(Beginning of Data for the task)
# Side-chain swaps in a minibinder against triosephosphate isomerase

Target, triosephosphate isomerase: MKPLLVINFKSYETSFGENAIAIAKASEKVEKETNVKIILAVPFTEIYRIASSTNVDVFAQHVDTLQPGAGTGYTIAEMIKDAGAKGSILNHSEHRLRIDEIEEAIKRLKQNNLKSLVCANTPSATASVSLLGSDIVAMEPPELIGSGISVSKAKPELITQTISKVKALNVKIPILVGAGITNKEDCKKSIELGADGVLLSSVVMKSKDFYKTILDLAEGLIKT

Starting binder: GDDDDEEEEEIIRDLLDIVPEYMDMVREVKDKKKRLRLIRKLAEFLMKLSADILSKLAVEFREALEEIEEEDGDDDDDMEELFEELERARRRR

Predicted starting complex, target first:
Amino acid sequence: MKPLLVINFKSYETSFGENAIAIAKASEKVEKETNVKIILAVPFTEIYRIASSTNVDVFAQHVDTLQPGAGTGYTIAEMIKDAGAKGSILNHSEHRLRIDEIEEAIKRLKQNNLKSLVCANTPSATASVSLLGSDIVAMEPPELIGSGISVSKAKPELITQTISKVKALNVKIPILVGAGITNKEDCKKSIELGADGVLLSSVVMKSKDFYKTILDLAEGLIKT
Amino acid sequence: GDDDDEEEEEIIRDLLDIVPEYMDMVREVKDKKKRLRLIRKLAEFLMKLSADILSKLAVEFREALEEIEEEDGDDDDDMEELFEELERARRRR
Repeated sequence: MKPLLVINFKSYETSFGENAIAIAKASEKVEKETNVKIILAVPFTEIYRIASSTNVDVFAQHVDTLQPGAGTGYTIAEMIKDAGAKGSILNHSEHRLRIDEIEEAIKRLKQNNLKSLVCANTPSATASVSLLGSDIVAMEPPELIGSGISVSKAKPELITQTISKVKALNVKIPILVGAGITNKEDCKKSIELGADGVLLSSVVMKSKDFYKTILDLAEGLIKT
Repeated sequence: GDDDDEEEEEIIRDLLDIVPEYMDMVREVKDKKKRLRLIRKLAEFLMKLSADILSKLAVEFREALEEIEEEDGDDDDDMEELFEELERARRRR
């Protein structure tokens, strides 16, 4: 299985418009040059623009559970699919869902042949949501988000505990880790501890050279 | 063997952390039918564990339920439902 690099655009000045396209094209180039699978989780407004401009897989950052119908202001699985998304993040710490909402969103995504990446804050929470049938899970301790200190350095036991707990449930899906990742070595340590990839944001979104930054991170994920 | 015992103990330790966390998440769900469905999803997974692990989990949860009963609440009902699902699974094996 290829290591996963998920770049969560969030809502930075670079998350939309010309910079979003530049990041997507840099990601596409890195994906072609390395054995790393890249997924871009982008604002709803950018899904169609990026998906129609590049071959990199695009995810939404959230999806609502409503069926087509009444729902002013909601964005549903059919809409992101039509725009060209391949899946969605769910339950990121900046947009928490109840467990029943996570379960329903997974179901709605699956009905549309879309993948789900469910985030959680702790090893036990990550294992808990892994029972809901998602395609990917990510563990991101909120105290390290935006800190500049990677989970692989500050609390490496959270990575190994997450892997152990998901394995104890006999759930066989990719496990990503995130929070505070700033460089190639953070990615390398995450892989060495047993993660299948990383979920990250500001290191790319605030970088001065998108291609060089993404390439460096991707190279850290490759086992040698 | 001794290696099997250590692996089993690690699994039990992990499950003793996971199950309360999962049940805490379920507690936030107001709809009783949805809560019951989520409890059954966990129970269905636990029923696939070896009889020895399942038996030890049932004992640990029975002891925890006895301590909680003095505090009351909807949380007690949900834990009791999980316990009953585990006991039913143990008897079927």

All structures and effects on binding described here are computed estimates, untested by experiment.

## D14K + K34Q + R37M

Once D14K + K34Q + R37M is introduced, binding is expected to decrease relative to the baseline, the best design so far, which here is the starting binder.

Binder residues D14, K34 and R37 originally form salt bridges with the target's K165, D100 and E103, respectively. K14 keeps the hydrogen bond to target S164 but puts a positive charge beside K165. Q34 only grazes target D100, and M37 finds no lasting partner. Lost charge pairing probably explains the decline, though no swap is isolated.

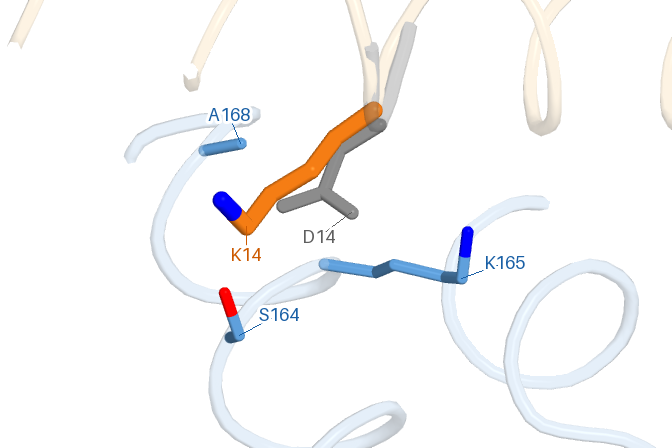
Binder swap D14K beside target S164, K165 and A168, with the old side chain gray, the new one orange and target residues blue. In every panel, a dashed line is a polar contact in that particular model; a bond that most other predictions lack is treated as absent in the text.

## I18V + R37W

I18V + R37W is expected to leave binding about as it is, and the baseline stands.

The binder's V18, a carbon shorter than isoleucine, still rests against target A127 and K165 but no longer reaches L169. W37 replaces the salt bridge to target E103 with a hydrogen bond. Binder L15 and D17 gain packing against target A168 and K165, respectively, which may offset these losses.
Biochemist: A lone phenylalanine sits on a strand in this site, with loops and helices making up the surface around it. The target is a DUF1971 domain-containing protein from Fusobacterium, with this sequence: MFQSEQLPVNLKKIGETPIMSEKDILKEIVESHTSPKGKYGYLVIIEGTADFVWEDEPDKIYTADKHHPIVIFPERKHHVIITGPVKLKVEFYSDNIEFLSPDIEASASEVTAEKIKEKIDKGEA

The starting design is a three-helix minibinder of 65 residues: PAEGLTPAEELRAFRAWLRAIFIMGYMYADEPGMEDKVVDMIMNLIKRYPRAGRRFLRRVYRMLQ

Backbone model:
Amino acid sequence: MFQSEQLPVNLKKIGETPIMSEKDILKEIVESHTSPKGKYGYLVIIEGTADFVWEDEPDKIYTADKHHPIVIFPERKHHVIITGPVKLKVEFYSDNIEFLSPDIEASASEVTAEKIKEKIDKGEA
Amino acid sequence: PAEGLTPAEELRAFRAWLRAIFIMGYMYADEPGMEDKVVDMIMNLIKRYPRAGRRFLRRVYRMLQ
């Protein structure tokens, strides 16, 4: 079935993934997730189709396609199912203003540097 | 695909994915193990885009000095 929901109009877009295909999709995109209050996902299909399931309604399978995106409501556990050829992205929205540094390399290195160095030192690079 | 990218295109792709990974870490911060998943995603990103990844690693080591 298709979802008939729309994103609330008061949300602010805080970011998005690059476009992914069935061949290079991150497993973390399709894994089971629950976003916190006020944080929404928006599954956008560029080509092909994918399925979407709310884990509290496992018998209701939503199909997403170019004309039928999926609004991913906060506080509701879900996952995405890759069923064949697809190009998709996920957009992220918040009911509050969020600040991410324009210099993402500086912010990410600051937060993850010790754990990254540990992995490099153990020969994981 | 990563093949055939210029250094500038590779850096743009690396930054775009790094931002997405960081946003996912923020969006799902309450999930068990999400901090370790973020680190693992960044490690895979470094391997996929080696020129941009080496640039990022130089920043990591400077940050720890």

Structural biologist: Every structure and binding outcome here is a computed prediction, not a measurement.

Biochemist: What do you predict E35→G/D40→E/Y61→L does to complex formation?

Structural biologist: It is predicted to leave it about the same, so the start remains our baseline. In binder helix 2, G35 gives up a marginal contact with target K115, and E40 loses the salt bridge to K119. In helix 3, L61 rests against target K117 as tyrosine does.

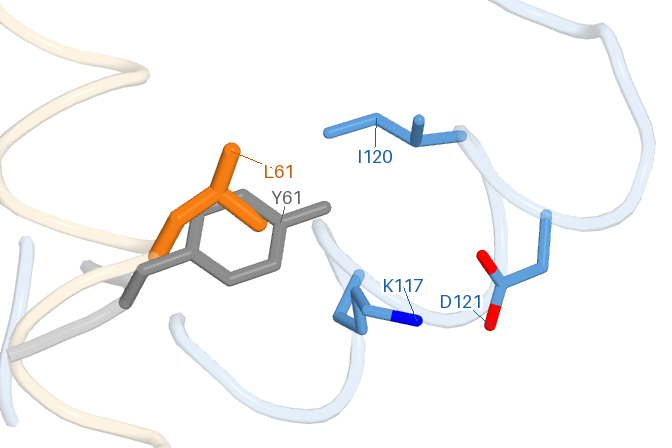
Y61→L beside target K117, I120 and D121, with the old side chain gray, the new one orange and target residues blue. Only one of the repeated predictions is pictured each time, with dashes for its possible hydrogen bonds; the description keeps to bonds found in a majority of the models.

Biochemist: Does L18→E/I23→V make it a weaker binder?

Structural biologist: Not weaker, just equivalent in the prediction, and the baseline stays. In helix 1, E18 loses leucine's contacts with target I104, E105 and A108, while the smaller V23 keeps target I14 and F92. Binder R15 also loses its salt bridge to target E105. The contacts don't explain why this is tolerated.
(End of Data for the task)
→ **Task directions**: Give every entry again verbatim, with no pictures.

→ **Output of the task**:
# Side-chain swaps in a minibinder against triosephosphate isomerase

Target, triosephosphate isomerase: MKPLLVINFKSYETSFGENAIAIAKASEKVEKETNVKIILAVPFTEIYRIASSTNVDVFAQHVDTLQPGAGTGYTIAEMIKDAGAKGSILNHSEHRLRIDEIEEAIKRLKQNNLKSLVCANTPSATASVSLLGSDIVAMEPPELIGSGISVSKAKPELITQTISKVKALNVKIPILVGAGITNKEDCKKSIELGADGVLLSSVVMKSKDFYKTILDLAEGLIKT

Starting binder: GDDDDEEEEEIIRDLLDIVPEYMDMVREVKDKKKRLRLIRKLAEFLMKLSADILSKLAVEFREALEEIEEEDGDDDDDMEELFEELERARRRR

Predicted starting complex, target first:
Amino acid sequence: MKPLLVINFKSYETSFGENAIAIAKASEKVEKETNVKIILAVPFTEIYRIASSTNVDVFAQHVDTLQPGAGTGYTIAEMIKDAGAKGSILNHSEHRLRIDEIEEAIKRLKQNNLKSLVCANTPSATASVSLLGSDIVAMEPPELIGSGISVSKAKPELITQTISKVKALNVKIPILVGAGITNKEDCKKSIELGADGVLLSSVVMKSKDFYKTILDLAEGLIKT
Amino acid sequence: GDDDDEEEEEIIRDLLDIVPEYMDMVREVKDKKKRLRLIRKLAEFLMKLSADILSKLAVEFREALEEIEEEDGDDDDDMEELFEELERARRRR
Repeated sequence: MKPLLVINFKSYETSFGENAIAIAKASEKVEKETNVKIILAVPFTEIYRIASSTNVDVFAQHVDTLQPGAGTGYTIAEMIKDAGAKGSILNHSEHRLRIDEIEEAIKRLKQNNLKSLVCANTPSATASVSLLGSDIVAMEPPELIGSGISVSKAKPELITQTISKVKALNVKIPILVGAGITNKEDCKKSIELGADGVLLSSVVMKSKDFYKTILDLAEGLIKT
Repeated sequence: GDDDDEEEEEIIRDLLDIVPEYMDMVREVKDKKKRLRLIRKLAEFLMKLSADILSKLAVEFREALEEIEEEDGDDDDDMEELFEELERARRRR
């Protein structure tokens, strides 16, 4: 299985418009040059623009559970699919869902042949949501988000505990880790501890050279 | 063997952390039918564990339920439902 690099655009000045396209094209180039699978989780407004401009897989950052119908202001699985998304993040710490909402969103995504990446804050929470049938899970301790200190350095036991707990449930899906990742070595340590990839944001979104930054991170994920 | 015992103990330790966390998440769900469905999803997974692990989990949860009963609440009902699902699974094996 290829290591996963998920770049969560969030809502930075670079998350939309010309910079979003530049990041997507840099990601596409890195994906072609390395054995790393890249997924871009982008604002709803950018899904169609990026998906129609590049071959990199695009995810939404959230999806609502409503069926087509009444729902002013909601964005549903059919809409992101039509725009060209391949899946969605769910339950990121900046947009928490109840467990029943996570379960329903997974179901709605699956009905549309879309993948789900469910985030959680702790090893036990990550294992808990892994029972809901998602395609990917990510563990991101909120105290390290935006800190500049990677989970692989500050609390490496959270990575190994997450892997152990998901394995104890006999759930066989990719496990990503995130929070505070700033460089190639953070990615390398995450892989060495047993993660299948990383979920990250500001290191790319605030970088001065998108291609060089993404390439460096991707190279850290490759086992040698 | 001794290696099997250590692996089993690690699994039990992990499950003793996971199950309360999962049940805490379920507690936030107001709809009783949805809560019951989520409890059954966990129970269905636990029923696939070896009889020895399942038996030890049932004992640990029975002891925890006895301590909680003095505090009351909807949380007690949900834990009791999980316990009953585990006991039913143990008897079927």

All structures and effects on binding described here are computed estimates, untested by experiment.

## D14K + K34Q + R37M

Once D14K + K34Q + R37M is introduced, binding is expected to decrease relative to the baseline, the best design so far, which here is the starting binder.

Binder residues D14, K34 and R37 originally form salt bridges with the target's K165, D100 and E103, respectively. K14 keeps the hydrogen bond to target S164 but puts a positive charge beside K165. Q34 only grazes target D100, and M37 finds no lasting partner. Lost charge pairing probably explains the decline, though no swap is isolated.

Binder swap D14K beside target S164, K165 and A168, with the old side chain gray, the new one orange and target residues blue. In every panel, a dashed line is a polar contact in that particular model; a bond that most other predictions lack is treated as absent in the text.

## I18V + R37W

I18V + R37W is expected to leave binding about as it is, and the baseline stands.

The binder's V18, a carbon shorter than isoleucine, still rests against target A127 and K165 but no longer reaches L169. W37 replaces the salt bridge to target E103 with a hydrogen bond. Binder L15 and D17 gain packing against target A168 and K165, respectively, which may offset these losses.
Biochemist: A lone phenylalanine sits on a strand in this site, with loops and helices making up the surface around it. The target is a DUF1971 domain-containing protein from Fusobacterium, with this sequence: MFQSEQLPVNLKKIGETPIMSEKDILKEIVESHTSPKGKYGYLVIIEGTADFVWEDEPDKIYTADKHHPIVIFPERKHHVIITGPVKLKVEFYSDNIEFLSPDIEASASEVTAEKIKEKIDKGEA

The starting design is a three-helix minibinder of 65 residues: PAEGLTPAEELRAFRAWLRAIFIMGYMYADEPGMEDKVVDMIMNLIKRYPRAGRRFLRRVYRMLQ

Backbone model:
Amino acid sequence: MFQSEQLPVNLKKIGETPIMSEKDILKEIVESHTSPKGKYGYLVIIEGTADFVWEDEPDKIYTADKHHPIVIFPERKHHVIITGPVKLKVEFYSDNIEFLSPDIEASASEVTAEKIKEKIDKGEA
Amino acid sequence: PAEGLTPAEELRAFRAWLRAIFIMGYMYADEPGMEDKVVDMIMNLIKRYPRAGRRFLRRVYRMLQ
């Protein structure tokens, strides 16, 4: 079935993934997730189709396609199912203003540097 | 695909994915193990885009000095 929901109009877009295909999709995109209050996902299909399931309604399978995106409501556990050829992205929205540094390399290195160095030192690079 | 990218295109792709990974870490911060998943995603990103990844690693080591 298709979802008939729309994103609330008061949300602010805080970011998005690059476009992914069935061949290079991150497993973390399709894994089971629950976003916190006020944080929404928006599954956008560029080509092909994918399925979407709310884990509290496992018998209701939503199909997403170019004309039928999926609004991913906060506080509701879900996952995405890759069923064949697809190009998709996920957009992220918040009911509050969020600040991410324009210099993402500086912010990410600051937060993850010790754990990254540990992995490099153990020969994981 | 990563093949055939210029250094500038590779850096743009690396930054775009790094931002997405960081946003996912923020969006799902309450999930068990999400901090370790973020680190693992960044490690895979470094391997996929080696020129941009080496640039990022130089920043990591400077940050720890």

Structural biologist: Every structure and binding outcome here is a computed prediction, not a measurement.

Biochemist: What do you predict E35→G/D40→E/Y61→L does to complex formation?

Structural biologist: It is predicted to leave it about the same, so the start remains our baseline. In binder helix 2, G35 gives up a marginal contact with target K115, and E40 loses the salt bridge to K119. In helix 3, L61 rests against target K117 as tyrosine does.

Y61→L beside target K117, I120 and D121, with the old side chain gray, the new one orange and target residues blue. Only one of the repeated predictions is pictured each time, with dashes for its possible hydrogen bonds; the description keeps to bonds found in a majority of the models.

Biochemist: Does L18→E/I23→V make it a weaker binder?

Structural biologist: Not weaker, just equivalent in the prediction, and the baseline stays. In helix 1, E18 loses leucine's contacts with target I104, E105 and A108, while the smaller V23 keeps target I14 and F92. Binder R15 also loses its salt bridge to target E105. The contacts don't explain why this is tolerated.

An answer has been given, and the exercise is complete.